Required work: In the data, extract each line that holds the string "first".
*** Data shown Section Begins ***
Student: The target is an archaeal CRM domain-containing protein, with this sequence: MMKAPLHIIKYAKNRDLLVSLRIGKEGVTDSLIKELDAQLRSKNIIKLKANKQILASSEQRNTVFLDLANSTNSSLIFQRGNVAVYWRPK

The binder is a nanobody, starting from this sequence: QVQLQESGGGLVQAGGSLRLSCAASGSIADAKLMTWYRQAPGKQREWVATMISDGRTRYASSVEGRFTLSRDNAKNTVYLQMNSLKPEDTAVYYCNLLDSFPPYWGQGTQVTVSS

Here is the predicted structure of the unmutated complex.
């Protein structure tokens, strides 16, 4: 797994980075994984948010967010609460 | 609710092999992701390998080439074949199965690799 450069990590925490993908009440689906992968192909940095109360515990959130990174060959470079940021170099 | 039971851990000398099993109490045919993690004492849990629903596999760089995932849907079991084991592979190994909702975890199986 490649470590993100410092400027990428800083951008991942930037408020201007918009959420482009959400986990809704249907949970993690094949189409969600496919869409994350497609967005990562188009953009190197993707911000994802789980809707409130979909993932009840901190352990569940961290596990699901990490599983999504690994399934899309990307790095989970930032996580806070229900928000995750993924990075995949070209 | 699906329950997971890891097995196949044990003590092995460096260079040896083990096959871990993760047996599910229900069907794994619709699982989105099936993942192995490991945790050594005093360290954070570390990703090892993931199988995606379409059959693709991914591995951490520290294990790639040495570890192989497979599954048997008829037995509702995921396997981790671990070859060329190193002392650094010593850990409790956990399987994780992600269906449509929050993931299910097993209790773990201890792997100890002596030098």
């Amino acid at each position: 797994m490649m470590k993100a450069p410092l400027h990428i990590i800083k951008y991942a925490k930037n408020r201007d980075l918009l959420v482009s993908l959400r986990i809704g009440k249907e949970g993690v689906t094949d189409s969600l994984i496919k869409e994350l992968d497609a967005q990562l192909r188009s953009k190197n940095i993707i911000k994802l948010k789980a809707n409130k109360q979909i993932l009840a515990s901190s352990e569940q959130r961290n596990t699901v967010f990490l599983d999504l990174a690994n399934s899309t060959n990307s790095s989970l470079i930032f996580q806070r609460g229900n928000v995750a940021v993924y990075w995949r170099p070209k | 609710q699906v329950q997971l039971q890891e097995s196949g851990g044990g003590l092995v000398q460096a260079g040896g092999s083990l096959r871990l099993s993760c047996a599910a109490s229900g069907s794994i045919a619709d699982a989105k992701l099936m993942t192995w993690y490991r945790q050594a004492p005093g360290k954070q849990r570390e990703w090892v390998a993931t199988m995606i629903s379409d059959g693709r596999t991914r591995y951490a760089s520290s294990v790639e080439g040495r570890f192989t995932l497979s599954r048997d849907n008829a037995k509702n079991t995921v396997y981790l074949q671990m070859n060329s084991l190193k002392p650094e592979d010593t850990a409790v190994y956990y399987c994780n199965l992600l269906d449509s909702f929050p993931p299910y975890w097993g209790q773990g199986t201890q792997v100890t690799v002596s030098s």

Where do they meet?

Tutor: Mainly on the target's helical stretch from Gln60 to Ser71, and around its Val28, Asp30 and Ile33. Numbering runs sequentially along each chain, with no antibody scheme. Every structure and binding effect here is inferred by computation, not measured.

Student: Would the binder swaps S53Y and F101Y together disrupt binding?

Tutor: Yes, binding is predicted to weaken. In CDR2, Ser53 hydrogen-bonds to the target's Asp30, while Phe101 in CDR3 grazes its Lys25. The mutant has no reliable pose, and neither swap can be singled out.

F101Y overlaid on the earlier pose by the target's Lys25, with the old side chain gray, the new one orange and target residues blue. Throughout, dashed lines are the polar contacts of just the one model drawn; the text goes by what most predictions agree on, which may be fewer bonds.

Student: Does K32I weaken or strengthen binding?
*** Data shown Section Ends ***
*** Data shown Section Begins ***
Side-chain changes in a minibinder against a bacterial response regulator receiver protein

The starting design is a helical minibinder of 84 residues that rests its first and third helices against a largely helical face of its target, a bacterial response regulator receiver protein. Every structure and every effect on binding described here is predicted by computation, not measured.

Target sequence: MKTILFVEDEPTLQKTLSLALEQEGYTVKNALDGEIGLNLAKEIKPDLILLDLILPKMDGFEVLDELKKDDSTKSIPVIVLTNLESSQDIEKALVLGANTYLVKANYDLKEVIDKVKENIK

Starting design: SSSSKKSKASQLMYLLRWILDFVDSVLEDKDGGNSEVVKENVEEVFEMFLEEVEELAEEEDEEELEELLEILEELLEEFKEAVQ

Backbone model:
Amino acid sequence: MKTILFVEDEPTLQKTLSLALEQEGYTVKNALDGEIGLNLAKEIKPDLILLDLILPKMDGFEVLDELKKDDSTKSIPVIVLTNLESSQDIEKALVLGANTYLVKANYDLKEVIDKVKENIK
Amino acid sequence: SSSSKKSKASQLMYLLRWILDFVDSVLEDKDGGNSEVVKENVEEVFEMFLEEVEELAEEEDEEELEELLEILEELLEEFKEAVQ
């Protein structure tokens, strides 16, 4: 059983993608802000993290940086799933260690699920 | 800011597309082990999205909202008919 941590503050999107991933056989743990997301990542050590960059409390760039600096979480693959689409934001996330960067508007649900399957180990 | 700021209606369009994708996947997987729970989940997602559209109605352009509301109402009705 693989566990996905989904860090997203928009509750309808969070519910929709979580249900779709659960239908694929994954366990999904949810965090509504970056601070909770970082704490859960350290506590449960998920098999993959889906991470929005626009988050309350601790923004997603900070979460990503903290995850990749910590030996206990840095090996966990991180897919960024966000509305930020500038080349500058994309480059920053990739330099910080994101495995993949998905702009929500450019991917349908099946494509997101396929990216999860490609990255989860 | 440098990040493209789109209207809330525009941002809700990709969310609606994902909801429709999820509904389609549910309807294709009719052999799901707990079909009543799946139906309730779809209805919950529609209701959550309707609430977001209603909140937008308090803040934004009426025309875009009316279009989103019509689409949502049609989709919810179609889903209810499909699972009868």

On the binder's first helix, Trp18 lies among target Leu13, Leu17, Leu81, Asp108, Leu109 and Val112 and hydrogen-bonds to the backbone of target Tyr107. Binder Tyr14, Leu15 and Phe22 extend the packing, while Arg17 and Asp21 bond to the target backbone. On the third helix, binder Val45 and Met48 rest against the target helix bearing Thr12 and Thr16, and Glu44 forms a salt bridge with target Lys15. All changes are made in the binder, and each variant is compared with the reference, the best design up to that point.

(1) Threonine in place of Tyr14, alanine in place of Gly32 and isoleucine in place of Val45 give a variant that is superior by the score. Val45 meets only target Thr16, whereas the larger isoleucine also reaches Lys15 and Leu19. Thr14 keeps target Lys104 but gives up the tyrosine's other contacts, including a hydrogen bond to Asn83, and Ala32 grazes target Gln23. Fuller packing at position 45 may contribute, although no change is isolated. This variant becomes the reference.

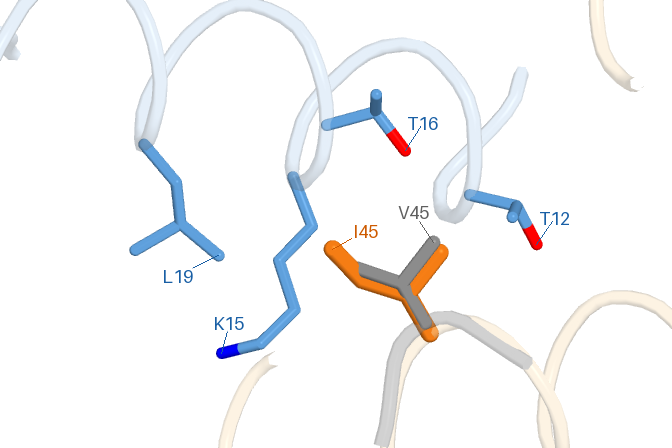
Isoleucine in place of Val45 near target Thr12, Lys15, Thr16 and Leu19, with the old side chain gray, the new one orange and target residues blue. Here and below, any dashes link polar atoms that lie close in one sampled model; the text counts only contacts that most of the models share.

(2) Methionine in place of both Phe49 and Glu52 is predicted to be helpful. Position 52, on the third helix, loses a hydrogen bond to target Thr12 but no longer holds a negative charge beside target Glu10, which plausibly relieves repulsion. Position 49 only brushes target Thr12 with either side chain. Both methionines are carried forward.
*** Data shown Section Ends ***
*** Data shown Section Begins ***
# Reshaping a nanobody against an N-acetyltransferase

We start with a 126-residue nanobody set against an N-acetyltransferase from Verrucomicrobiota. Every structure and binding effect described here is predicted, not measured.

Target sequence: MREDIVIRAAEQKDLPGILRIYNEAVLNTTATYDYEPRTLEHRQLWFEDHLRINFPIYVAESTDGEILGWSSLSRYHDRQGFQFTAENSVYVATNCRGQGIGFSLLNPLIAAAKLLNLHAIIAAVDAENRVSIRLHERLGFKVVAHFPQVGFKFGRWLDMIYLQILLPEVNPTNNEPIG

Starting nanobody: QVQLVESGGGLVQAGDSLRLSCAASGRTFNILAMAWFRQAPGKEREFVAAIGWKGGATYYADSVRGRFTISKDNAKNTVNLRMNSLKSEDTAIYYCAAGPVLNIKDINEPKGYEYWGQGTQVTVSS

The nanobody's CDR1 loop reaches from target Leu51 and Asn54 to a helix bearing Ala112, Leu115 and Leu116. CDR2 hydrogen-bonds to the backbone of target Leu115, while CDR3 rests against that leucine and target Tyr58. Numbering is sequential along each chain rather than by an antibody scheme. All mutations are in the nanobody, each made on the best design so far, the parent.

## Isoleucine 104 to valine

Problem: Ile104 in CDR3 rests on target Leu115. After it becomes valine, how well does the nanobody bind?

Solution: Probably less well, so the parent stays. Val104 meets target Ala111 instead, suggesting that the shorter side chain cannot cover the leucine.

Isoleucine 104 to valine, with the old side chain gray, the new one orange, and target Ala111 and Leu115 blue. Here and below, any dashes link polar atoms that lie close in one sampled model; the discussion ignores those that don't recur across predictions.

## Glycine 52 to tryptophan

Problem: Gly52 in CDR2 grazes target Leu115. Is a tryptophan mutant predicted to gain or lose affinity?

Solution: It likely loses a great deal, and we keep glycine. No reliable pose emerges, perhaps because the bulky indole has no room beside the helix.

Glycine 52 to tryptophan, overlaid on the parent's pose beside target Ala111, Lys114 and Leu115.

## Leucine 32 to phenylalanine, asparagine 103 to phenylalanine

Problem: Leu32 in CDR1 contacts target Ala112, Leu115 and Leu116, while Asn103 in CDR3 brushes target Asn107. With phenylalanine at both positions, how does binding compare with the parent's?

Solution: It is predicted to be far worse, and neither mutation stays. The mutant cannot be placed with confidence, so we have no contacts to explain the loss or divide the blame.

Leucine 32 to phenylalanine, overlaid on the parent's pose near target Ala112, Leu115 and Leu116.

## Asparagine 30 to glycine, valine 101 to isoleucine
*** Data shown Section Ends ***
Result of the exercise:
The starting design is a helical minibinder of 84 residues that rests its first and third helices against a largely helical face of its target, a bacterial response regulator receiver protein. Every structure and every effect on binding described here is predicted by computation, not measured.
On the binder's first helix, Trp18 lies among target Leu13, Leu17, Leu81, Asp108, Leu109 and Val112 and hydrogen-bonds to the backbone of target Tyr107. Binder Tyr14, Leu15 and Phe22 extend the packing, while Arg17 and Asp21 bond to the target backbone. On the third helix, binder Val45 and Met48 rest against the target helix bearing Thr12 and Thr16, and Glu44 forms a salt bridge with target Lys15. All changes are made in the binder, and each variant is compared with the reference, the best design up to that point.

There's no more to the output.